Start of DATA TO USE

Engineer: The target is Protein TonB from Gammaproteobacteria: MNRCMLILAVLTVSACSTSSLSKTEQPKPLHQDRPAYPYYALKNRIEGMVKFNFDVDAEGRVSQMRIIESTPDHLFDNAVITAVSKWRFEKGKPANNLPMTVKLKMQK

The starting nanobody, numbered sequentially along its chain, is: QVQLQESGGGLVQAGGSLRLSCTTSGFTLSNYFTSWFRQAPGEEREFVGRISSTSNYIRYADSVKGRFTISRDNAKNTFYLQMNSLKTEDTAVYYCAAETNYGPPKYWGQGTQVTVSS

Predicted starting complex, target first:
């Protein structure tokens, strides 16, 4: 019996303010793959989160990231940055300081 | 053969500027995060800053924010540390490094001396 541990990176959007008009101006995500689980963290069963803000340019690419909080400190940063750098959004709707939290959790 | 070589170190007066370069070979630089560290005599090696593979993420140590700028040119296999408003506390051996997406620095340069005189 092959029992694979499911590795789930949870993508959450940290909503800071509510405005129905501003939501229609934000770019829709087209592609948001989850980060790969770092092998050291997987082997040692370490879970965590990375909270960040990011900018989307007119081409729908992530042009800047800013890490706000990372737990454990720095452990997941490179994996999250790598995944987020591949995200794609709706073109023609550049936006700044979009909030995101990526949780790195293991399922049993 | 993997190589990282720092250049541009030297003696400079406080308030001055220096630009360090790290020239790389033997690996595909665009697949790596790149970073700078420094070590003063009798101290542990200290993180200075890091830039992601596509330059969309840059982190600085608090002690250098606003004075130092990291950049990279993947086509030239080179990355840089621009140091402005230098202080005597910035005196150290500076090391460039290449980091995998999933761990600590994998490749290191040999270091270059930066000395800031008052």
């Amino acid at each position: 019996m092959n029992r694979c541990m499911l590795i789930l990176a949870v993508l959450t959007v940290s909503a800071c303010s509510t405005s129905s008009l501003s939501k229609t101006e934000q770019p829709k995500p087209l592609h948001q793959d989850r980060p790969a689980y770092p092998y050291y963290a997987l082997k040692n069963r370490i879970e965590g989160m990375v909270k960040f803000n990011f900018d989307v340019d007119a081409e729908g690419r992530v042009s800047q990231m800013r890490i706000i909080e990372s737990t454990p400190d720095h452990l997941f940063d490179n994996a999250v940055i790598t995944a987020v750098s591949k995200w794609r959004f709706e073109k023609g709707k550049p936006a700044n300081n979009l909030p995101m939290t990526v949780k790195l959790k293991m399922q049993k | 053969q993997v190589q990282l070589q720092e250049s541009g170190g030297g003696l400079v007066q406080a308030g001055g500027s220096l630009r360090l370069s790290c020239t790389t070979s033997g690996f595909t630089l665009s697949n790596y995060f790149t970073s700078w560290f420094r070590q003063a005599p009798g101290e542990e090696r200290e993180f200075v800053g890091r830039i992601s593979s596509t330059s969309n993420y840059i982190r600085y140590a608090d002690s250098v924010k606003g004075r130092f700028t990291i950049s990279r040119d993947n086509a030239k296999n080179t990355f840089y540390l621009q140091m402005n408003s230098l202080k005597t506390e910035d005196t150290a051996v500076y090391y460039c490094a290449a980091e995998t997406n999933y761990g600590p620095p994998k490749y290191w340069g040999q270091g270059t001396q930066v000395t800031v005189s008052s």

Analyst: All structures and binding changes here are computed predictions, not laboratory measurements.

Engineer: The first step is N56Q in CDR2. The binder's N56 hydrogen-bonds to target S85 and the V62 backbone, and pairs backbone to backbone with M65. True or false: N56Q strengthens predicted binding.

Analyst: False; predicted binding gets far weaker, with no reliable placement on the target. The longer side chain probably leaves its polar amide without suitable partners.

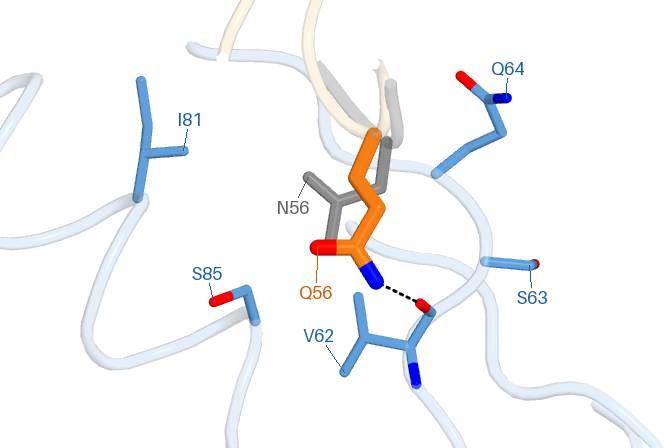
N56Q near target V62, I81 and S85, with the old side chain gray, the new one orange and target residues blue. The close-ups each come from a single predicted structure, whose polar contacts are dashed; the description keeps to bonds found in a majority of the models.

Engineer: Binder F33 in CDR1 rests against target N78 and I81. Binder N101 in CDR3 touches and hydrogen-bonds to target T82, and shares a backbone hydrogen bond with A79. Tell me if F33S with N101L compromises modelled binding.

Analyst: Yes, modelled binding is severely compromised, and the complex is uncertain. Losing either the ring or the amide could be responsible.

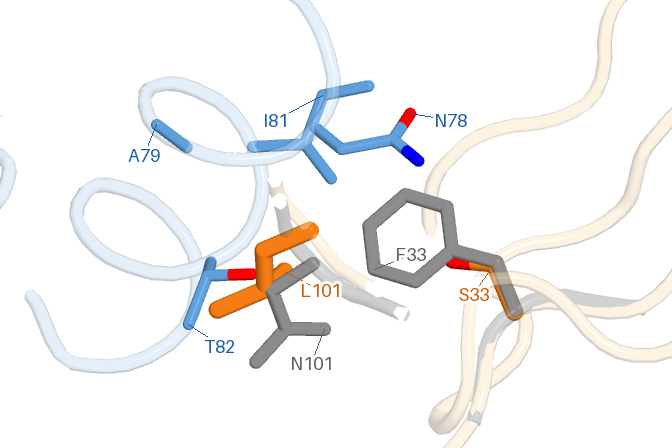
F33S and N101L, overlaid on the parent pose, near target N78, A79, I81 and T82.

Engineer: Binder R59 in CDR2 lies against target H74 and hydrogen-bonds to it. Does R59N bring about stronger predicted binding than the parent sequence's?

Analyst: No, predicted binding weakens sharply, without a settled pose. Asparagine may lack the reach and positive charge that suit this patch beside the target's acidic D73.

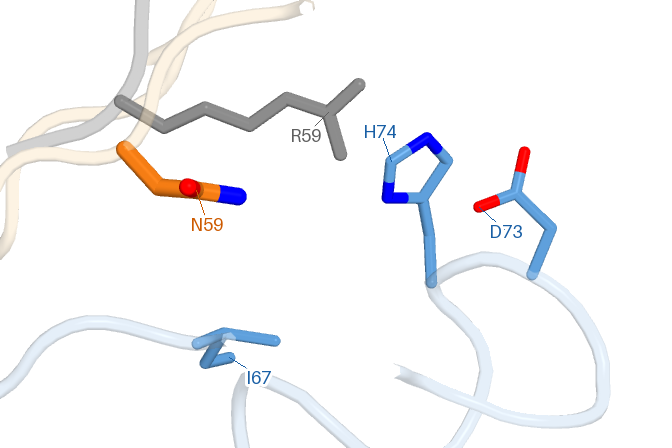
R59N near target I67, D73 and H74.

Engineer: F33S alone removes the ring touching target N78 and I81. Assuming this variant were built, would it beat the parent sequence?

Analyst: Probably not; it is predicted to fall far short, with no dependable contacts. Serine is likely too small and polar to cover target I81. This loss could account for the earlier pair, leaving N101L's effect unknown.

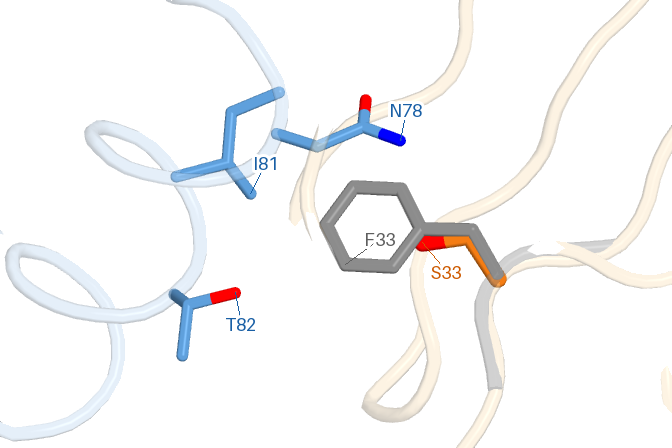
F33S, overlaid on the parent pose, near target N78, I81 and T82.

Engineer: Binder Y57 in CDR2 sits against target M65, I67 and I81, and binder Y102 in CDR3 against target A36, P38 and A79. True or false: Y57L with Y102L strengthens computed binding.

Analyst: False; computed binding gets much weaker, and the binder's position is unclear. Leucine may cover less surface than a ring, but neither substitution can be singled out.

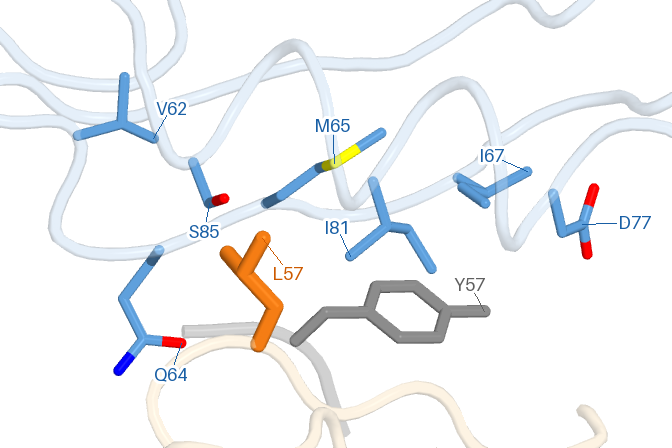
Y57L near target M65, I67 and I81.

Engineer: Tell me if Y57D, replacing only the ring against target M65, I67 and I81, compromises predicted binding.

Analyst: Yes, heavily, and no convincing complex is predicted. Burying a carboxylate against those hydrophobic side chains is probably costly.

End of DATA TO USE

## PROMPT
What you return should be the lines from the beginning of the records through the one that contains "The starting nanobody, numbered", repeated exactly and with no additions.

## WRITTEN RESPONSE
Engineer: The target is Protein TonB from Gammaproteobacteria: MNRCMLILAVLTVSACSTSSLSKTEQPKPLHQDRPAYPYYALKNRIEGMVKFNFDVDAEGRVSQMRIIESTPDHLFDNAVITAVSKWRFEKGKPANNLPMTVKLKMQK

The starting nanobody, numbered sequentially along its chain, is: QVQLQESGGGLVQAGGSLRLSCTTSGFTLSNYFTSWFRQAPGEEREFVGRISSTSNYIRYADSVKGRFTISRDNAKNTFYLQMNSLKTEDTAVYYCAAETNYGPPKYWGQGTQVTVSS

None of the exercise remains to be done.